Nella lunga intervista, Armanda Colusso ha raccontato il «calvario» vissutodalla sua famiglia in questi tredici mesi. «Siamo abituati alle sue assenze per motivi di lavoro, ma sempre con un contatto quotidiano. Ora c’è un senso di frustrazione e di angoscia però ci rimane un barlume di speranza che non possiamo spegnere», le sue parole al sito d’informazione. Speranza e supporto sono state espresse anche dal presidente della Repubblica, Sergio Mattarella, che un paio di settimane fa ha chiamato in prima persona la stessa signora Armanda. L’incessante scorrere dei giorni e l’apparente stallo sul fronte delle trattative diplomatiche non fanno che rendere la situazione sempre più complicata e dolorosa.

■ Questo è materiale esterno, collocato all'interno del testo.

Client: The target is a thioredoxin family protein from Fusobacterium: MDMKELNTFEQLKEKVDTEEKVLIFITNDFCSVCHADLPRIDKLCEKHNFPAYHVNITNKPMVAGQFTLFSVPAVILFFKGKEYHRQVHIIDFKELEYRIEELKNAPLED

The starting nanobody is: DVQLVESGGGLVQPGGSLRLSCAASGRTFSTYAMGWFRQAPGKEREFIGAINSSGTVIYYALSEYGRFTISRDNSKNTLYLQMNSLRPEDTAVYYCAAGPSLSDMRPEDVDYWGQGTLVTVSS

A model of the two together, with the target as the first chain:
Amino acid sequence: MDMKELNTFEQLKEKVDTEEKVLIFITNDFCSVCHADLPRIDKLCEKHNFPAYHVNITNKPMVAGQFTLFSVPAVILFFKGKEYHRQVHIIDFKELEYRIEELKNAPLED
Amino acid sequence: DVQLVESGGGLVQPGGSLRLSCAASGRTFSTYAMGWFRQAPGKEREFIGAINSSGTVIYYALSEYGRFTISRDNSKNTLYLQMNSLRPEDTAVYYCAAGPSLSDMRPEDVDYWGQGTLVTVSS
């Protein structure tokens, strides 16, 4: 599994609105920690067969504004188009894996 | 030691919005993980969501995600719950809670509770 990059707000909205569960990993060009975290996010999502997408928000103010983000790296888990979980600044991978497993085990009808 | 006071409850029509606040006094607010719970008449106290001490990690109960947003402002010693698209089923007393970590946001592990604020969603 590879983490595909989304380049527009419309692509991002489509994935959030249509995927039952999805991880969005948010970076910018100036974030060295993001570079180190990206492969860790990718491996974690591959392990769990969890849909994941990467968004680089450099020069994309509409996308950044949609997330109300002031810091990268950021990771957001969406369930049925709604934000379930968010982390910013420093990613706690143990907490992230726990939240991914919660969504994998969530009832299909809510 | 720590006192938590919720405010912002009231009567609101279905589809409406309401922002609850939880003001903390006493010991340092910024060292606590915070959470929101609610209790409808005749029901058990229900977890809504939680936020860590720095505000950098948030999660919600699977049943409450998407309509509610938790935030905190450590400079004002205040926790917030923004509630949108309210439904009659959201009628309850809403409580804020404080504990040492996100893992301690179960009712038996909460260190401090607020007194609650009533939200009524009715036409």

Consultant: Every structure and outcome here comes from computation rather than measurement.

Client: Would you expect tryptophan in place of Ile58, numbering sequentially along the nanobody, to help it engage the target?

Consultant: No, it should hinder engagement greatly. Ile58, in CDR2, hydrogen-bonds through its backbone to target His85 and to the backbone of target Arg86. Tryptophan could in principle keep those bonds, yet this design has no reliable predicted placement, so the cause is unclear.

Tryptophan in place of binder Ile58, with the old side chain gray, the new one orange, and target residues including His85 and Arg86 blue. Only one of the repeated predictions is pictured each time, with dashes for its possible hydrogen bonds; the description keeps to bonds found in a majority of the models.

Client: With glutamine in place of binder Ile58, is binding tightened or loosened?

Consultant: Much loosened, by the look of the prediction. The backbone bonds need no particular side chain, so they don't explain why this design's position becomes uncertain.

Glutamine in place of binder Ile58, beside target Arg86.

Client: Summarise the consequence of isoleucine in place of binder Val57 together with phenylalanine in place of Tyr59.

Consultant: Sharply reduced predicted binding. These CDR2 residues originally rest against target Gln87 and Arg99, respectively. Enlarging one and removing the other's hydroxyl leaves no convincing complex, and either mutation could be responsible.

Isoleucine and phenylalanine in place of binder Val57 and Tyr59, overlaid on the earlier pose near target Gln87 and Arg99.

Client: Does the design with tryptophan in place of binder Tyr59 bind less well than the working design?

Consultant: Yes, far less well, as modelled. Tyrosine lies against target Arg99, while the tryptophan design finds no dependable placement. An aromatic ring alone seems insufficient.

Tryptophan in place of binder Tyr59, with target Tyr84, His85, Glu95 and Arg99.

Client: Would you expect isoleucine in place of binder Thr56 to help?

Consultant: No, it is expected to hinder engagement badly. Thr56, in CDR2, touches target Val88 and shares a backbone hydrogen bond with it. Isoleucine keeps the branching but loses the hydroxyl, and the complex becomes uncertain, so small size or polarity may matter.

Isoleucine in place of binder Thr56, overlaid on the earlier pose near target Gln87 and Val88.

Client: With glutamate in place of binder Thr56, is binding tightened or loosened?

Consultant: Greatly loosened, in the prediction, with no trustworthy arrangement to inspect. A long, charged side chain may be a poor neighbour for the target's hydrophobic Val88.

«So che Alberto è dimagrito molto, e temo per le sue condizioni di salute», dice ancora Armanda Colusso ai microfoni di Chora News, «Ogni giorno che passa aumenta il nostro timore che il peso psicologico e fisico di questa prigionia lo stia logorando», aggiunge. «Immagino che al mattino, quando inizia la giornata, penserà il suo Paese lo ha abbandonato e io temo che tutto questo silenzio e senso di abbandono possono aver logorato la sua mente e la sua anima».

Nel frattempo, dopo l’appello del Patriarca Moraglia, anche il sindaco di Venezia Luigi Brugnaro proprio nel giorno di Natale ha voluto far sentire la vicinanza della città al cooperante umanitario veneziano di 46 anni: «Speriamo che quanto prima possa essere liberato e possa riabbracciare i propri genitori e i propri amici. Lavoreremo anche sotto traccia, assieme al Governo, proprio per arrivare a questa soluzione che, comunque, come tutti abbiamo capito, è molto complicata».

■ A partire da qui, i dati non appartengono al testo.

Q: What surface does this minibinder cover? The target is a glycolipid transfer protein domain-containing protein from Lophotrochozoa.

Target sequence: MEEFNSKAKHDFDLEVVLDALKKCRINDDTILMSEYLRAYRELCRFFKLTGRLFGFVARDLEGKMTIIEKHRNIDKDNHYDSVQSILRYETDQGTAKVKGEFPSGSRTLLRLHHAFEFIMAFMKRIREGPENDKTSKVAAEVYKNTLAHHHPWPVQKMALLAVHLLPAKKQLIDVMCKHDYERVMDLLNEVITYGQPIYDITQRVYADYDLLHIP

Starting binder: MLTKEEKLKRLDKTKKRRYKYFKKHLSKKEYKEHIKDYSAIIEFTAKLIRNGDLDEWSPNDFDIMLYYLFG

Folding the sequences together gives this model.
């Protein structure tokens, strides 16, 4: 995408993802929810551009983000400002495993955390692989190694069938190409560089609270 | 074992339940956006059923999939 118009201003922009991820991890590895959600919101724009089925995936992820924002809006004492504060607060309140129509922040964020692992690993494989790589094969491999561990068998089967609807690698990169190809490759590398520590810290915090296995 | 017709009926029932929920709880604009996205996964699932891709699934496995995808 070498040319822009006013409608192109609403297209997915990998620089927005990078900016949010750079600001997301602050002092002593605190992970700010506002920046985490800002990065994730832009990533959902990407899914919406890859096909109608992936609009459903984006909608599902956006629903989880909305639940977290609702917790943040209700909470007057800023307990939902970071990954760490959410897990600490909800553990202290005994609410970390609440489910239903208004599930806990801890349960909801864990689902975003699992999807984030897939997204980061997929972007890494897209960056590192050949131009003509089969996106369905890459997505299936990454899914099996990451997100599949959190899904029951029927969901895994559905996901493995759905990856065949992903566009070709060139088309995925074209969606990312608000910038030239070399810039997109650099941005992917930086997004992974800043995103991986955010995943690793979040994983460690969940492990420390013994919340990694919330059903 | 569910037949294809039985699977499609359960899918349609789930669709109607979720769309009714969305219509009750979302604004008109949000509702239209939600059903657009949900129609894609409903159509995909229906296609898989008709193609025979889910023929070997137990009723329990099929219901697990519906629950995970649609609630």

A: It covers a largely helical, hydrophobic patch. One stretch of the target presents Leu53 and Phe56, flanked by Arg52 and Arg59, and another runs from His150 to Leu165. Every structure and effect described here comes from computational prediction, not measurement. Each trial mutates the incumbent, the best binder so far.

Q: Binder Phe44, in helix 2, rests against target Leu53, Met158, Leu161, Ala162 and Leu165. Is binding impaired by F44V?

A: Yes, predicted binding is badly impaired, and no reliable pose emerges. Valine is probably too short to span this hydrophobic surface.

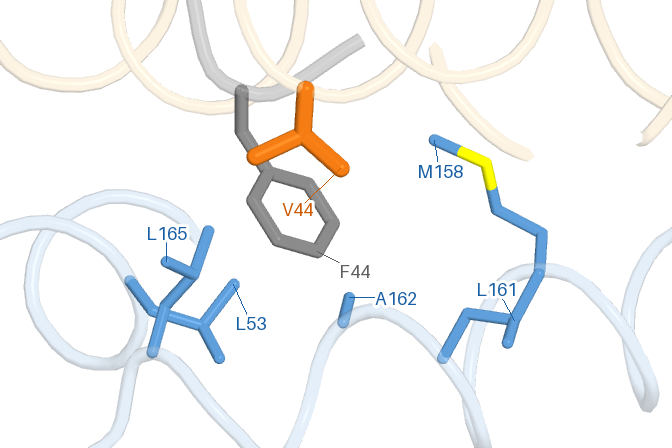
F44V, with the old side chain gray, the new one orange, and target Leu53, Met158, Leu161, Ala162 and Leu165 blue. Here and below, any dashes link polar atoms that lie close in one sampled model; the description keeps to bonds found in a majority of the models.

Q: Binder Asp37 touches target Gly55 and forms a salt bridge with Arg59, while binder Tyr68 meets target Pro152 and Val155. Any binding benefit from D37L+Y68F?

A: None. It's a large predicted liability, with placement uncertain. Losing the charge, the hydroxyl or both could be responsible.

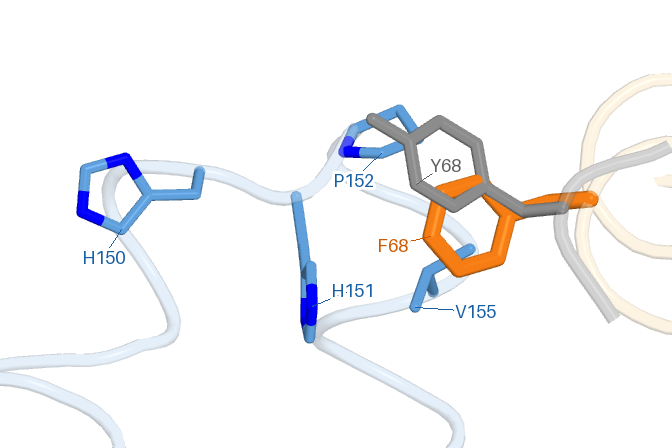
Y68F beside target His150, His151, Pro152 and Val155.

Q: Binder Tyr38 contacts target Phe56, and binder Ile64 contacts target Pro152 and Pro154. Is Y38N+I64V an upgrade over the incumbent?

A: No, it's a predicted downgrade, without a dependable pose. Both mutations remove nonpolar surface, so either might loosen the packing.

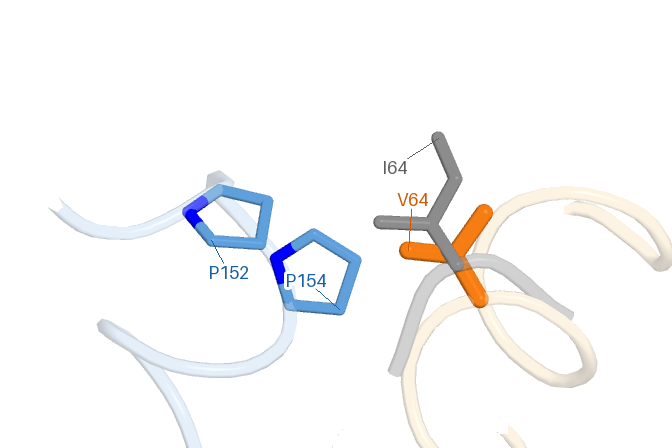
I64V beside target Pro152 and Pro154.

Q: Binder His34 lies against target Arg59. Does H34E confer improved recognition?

In parallelo, la mobilitazione per chiedere la liberazione di Trentini procede spedita e travalica, ancora una volta, i confini cittadini e regionali.

Il primo gennaio dalle ore 12 davanti al tempio di Minerva, il Comune di Assisi, presente il sindaco Valter Stoppini, la giunta, e l’associazione Articolo 21 con il coordinatore nazionale Beppe Giulietti, saluteranno il 2026 esponendo gli striscioni “Alberto Trentini libero”, il cooperante rinchiuso da oltre 400 giorni in un carcere venezuelano.

«Non casualmente lo stesso presidente Mattarella ha voluto esprimere la sua solidarietà alla famiglia», dice Beppe Giulietti, «la mamma di Alberto, Armanda Colusso, ha raccolto un appello a tutta la comunità nazionale per illuminare la tragedia del figlio e far sentire la solidarietà di cittadine e cittadini. Assisi, nel raccogliere questo appello, invita tutte e tutti ad essere il primo gennaio in piazza del Comune per reclamare la liberazione di Alberto affinché sia restituito alla sua famiglia».